> **What this task involves**:
Scan the material that follows. Copy every line containing the word "Client".

> **Provided information**:
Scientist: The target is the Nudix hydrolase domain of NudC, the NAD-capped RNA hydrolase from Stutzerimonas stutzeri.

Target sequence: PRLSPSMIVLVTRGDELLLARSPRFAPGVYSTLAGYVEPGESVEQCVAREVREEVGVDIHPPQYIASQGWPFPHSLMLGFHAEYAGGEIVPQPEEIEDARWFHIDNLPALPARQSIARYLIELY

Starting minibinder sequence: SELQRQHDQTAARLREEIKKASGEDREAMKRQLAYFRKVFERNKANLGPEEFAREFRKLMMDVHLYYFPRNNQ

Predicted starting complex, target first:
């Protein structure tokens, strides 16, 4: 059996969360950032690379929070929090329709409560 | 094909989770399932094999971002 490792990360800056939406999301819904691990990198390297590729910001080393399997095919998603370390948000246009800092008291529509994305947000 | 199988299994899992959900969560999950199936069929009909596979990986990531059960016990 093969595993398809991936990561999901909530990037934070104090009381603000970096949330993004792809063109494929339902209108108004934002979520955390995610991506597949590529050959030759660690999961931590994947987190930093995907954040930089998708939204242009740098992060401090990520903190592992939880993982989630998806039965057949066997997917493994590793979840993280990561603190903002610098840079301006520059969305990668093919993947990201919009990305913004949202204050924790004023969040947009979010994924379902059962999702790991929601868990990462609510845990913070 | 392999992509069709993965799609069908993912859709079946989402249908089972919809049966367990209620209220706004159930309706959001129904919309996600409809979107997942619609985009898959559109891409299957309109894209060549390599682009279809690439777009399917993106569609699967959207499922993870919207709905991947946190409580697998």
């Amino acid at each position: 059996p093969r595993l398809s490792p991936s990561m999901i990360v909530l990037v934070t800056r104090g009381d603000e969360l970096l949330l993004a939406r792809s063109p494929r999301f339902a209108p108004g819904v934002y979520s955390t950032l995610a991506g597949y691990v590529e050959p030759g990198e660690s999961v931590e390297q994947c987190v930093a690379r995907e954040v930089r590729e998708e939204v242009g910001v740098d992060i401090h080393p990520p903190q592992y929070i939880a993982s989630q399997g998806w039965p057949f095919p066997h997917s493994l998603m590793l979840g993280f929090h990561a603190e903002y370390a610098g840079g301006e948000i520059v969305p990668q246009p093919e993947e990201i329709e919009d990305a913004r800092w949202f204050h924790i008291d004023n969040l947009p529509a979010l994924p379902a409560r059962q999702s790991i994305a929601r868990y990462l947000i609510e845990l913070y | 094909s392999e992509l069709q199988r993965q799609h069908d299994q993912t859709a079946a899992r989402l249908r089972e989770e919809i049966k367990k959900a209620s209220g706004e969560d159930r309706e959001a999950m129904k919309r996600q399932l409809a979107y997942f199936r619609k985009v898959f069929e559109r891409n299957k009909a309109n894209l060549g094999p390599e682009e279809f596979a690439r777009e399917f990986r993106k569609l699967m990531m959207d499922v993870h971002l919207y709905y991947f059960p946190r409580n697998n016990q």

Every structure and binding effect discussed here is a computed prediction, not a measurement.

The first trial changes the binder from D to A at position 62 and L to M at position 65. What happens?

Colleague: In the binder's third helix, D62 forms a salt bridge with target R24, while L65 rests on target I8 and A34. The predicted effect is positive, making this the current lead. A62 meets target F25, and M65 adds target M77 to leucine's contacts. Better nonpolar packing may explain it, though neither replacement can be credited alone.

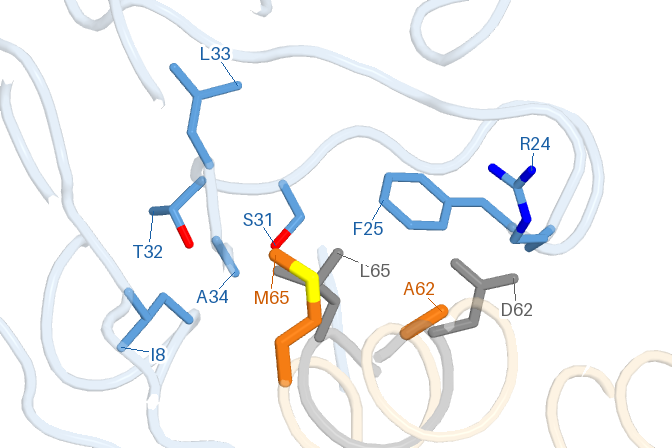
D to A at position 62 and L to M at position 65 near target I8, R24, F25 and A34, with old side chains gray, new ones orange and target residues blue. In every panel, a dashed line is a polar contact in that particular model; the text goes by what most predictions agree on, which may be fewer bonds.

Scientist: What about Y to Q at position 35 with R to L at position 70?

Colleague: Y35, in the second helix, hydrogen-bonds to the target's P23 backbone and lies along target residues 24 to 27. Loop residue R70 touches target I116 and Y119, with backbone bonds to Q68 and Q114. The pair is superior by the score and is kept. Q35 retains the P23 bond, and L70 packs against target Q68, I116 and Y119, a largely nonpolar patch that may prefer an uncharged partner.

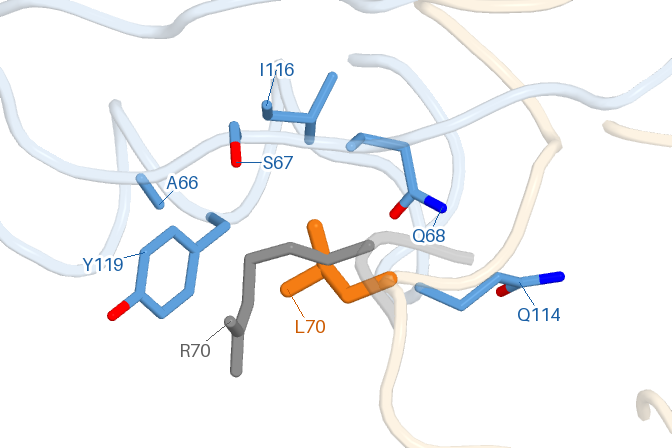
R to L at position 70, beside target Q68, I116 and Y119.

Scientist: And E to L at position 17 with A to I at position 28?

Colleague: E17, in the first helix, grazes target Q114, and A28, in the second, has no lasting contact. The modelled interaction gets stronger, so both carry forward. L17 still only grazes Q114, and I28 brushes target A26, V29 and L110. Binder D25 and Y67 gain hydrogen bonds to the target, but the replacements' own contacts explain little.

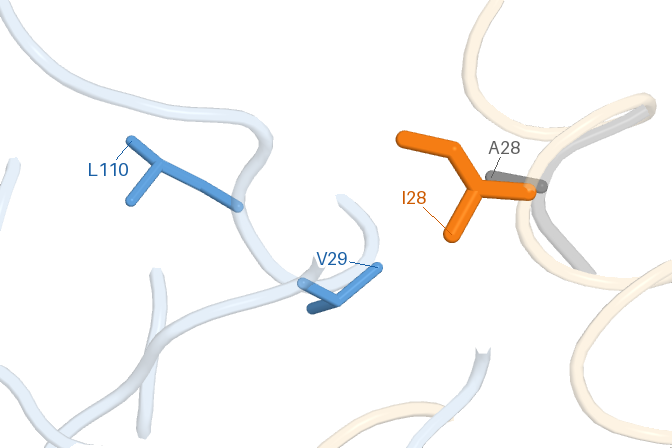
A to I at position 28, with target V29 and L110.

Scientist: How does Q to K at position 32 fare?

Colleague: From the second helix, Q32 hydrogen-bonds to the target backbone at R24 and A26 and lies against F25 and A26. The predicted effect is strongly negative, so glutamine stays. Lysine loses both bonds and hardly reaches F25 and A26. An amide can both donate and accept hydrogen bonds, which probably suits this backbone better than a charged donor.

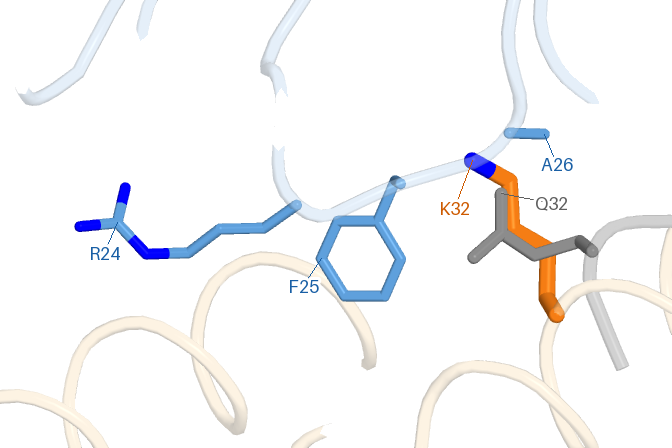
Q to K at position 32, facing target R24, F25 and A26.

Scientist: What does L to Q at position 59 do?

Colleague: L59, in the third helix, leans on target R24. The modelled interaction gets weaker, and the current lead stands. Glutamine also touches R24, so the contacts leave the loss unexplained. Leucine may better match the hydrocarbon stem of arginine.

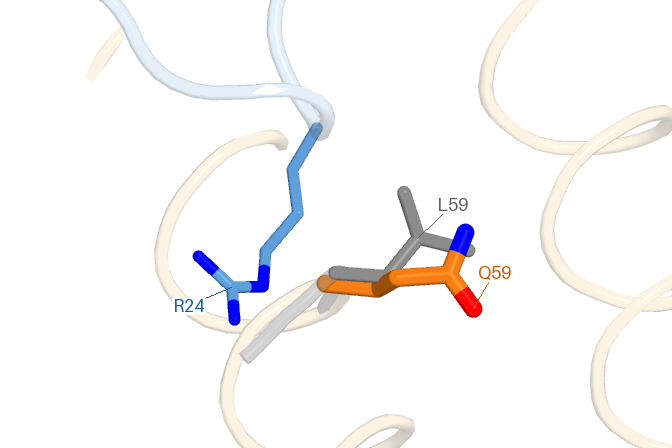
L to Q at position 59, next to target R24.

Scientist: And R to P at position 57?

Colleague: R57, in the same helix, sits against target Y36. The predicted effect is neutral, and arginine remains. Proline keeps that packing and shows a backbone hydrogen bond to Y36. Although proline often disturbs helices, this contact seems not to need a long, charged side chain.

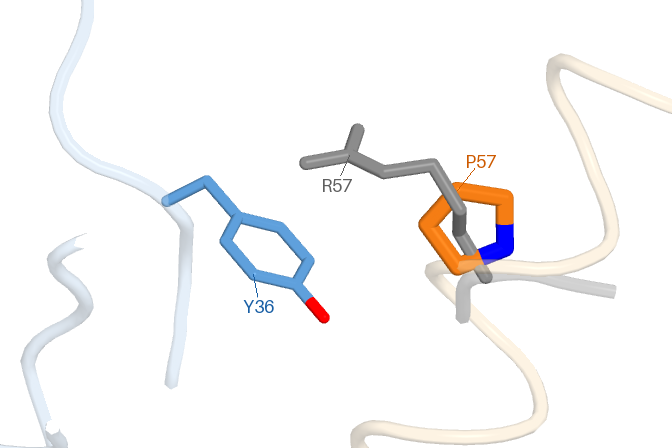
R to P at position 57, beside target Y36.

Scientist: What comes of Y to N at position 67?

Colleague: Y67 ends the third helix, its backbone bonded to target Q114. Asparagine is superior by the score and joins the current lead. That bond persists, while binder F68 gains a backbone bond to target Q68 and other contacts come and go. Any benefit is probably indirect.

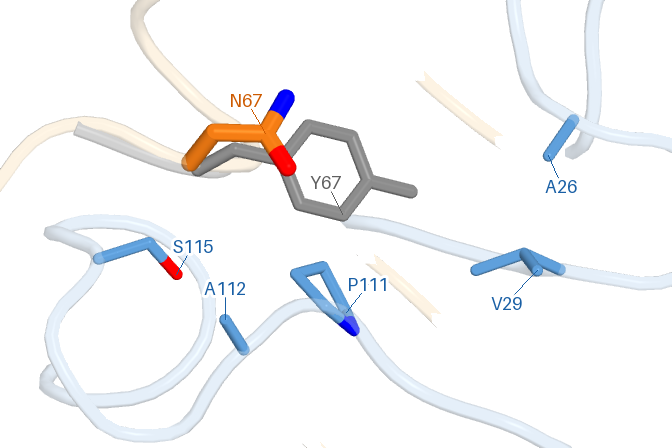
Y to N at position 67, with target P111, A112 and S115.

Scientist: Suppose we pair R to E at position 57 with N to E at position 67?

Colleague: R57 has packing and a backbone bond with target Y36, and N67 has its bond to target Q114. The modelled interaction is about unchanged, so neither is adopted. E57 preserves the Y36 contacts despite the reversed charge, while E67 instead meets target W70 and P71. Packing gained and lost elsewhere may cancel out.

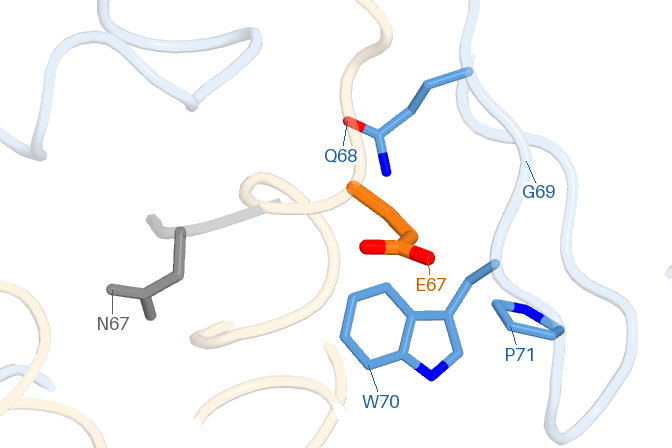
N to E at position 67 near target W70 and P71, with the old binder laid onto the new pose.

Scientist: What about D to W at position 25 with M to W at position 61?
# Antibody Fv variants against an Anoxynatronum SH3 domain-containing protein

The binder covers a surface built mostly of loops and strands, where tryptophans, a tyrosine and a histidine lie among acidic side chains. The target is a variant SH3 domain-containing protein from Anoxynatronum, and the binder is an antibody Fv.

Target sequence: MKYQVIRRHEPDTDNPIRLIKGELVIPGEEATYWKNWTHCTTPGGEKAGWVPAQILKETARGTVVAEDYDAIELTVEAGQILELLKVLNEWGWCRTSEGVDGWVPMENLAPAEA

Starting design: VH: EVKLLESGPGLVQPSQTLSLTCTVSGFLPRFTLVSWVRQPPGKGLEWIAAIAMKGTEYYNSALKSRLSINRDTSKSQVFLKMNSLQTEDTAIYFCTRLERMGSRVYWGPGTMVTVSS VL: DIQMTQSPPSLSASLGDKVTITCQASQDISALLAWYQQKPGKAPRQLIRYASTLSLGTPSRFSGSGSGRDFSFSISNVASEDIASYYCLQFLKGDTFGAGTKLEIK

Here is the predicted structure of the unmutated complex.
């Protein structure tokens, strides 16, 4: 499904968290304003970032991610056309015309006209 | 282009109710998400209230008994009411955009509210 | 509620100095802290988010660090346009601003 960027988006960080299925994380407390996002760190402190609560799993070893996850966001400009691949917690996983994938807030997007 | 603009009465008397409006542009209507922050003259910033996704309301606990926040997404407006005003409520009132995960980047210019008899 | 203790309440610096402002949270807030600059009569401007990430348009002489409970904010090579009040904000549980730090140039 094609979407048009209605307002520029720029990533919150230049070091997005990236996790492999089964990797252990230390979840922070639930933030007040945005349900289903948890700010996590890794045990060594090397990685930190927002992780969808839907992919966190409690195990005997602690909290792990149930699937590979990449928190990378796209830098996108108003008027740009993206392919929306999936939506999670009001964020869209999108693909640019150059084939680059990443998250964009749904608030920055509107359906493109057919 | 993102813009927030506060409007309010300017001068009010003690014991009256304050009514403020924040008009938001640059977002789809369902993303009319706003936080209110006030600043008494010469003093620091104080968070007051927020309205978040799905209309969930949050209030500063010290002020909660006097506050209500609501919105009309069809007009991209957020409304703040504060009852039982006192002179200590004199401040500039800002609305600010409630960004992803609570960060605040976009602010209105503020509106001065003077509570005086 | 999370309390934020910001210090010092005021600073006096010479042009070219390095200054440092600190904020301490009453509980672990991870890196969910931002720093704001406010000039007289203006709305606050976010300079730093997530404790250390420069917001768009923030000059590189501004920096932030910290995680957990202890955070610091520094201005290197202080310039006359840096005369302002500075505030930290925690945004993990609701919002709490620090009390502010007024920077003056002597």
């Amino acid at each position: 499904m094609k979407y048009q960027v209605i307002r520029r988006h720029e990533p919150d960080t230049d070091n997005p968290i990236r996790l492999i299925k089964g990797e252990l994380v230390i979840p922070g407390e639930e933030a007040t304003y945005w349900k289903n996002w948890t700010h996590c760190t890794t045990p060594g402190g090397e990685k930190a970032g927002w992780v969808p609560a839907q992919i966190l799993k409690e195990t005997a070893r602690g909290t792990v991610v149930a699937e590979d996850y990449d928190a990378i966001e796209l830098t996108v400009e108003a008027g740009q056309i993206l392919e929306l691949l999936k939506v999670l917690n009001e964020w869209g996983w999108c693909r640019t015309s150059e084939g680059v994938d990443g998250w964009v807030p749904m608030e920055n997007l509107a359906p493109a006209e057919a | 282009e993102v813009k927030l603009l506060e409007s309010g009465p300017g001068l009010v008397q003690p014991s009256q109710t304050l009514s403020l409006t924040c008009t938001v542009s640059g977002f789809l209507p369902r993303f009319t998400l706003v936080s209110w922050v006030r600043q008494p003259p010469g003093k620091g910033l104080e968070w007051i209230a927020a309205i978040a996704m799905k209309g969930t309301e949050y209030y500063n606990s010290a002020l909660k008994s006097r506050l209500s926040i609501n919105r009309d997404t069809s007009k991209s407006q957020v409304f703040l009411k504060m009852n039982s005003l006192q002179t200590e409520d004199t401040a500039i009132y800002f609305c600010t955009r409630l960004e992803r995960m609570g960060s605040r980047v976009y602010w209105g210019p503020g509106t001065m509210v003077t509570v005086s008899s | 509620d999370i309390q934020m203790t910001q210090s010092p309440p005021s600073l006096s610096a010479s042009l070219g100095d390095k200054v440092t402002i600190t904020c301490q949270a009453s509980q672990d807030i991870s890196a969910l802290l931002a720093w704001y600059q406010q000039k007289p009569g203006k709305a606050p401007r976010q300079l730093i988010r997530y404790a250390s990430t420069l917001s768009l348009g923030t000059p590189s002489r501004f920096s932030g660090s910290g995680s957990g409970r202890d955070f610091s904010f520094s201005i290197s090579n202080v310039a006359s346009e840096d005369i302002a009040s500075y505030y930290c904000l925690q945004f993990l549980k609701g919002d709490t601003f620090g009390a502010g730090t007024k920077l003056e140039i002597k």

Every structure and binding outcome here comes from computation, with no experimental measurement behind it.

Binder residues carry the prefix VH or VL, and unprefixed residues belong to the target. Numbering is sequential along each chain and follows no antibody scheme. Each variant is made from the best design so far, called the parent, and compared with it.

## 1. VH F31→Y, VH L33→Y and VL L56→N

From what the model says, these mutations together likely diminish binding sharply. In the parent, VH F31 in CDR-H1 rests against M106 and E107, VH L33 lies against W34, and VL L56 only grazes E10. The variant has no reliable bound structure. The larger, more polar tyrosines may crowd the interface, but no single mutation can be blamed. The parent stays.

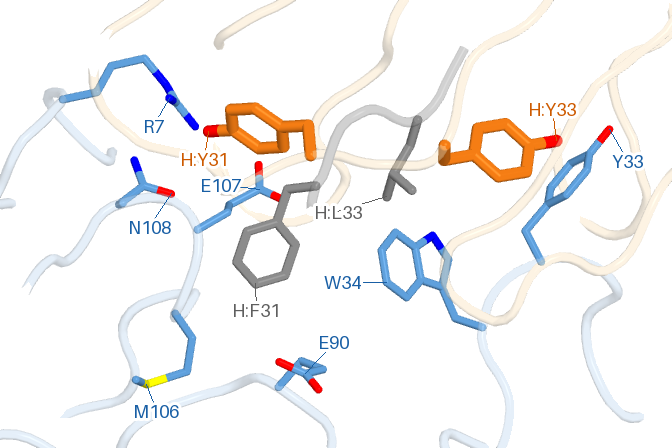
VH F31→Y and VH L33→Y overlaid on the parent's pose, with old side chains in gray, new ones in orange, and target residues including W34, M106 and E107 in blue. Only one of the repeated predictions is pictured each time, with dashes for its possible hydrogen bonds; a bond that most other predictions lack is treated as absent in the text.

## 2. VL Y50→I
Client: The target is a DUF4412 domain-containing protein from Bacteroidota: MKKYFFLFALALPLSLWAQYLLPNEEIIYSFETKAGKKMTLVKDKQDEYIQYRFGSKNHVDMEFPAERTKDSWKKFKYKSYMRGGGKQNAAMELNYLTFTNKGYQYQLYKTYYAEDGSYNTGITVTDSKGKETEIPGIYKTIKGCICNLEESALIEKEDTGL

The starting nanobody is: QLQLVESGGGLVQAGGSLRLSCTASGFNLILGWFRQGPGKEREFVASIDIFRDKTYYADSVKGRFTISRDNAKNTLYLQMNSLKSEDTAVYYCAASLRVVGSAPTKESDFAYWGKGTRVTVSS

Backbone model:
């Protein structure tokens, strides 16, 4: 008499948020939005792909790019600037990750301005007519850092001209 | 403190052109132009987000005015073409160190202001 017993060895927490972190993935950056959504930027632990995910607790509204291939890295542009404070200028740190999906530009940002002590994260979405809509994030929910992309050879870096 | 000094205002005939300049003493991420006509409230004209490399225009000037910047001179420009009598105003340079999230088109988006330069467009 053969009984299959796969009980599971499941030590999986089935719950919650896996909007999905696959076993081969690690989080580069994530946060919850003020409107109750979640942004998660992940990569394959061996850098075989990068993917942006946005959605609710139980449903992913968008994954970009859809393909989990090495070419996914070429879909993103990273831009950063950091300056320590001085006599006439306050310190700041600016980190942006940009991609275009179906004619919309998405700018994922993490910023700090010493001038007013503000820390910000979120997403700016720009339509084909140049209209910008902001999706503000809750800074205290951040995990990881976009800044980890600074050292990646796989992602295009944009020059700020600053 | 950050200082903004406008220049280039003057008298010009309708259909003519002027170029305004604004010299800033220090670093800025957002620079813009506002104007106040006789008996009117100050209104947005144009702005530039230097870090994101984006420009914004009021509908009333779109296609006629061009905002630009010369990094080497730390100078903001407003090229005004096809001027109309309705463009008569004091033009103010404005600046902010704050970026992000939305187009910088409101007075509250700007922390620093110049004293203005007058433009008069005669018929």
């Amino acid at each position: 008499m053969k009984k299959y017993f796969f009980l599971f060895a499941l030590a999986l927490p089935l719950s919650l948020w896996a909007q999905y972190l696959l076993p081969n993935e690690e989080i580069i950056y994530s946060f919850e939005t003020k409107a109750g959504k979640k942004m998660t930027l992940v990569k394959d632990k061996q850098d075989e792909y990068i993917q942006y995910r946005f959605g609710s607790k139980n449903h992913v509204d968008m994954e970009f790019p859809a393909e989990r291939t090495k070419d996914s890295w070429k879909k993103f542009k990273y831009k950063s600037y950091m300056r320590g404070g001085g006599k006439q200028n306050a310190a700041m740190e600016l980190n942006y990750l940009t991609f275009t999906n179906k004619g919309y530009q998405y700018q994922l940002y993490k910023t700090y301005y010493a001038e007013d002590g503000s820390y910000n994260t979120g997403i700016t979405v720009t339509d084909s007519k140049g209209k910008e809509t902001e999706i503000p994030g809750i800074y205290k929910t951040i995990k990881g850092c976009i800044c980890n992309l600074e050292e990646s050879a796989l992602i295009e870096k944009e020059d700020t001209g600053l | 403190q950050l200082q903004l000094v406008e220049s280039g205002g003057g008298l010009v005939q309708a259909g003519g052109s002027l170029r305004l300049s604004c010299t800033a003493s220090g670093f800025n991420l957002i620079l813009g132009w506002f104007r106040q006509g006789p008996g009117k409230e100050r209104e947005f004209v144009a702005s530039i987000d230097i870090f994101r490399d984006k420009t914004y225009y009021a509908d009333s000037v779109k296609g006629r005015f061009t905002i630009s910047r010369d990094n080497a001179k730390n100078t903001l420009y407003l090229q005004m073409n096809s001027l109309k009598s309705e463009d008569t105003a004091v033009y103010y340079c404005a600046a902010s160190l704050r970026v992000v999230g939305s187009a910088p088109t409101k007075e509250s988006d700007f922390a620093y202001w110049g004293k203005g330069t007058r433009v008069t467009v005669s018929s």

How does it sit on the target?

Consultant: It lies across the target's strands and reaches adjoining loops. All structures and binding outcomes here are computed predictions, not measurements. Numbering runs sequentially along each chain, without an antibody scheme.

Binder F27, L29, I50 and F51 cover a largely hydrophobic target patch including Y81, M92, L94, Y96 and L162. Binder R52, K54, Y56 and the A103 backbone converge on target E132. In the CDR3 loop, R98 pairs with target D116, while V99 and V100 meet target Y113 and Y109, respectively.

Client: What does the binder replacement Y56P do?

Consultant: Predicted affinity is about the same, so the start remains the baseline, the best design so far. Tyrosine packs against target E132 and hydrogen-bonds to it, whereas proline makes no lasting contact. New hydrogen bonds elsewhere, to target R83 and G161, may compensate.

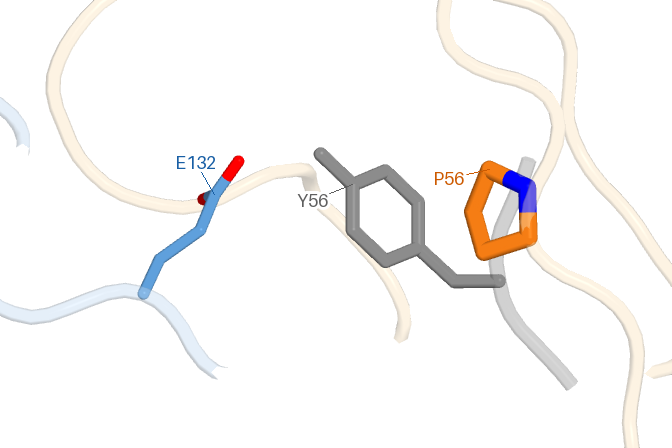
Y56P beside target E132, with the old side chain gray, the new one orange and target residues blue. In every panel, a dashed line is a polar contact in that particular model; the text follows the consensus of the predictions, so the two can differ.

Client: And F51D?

> **Answer box**:
Client: The target is a DUF4412 domain-containing protein from Bacteroidota: MKKYFFLFALALPLSLWAQYLLPNEEIIYSFETKAGKKMTLVKDKQDEYIQYRFGSKNHVDMEFPAERTKDSWKKFKYKSYMRGGGKQNAAMELNYLTFTNKGYQYQLYKTYYAEDGSYNTGITVTDSKGKETEIPGIYKTIKGCICNLEESALIEKEDTGL
Client: What does the binder replacement Y56P do?
Client: And F51D?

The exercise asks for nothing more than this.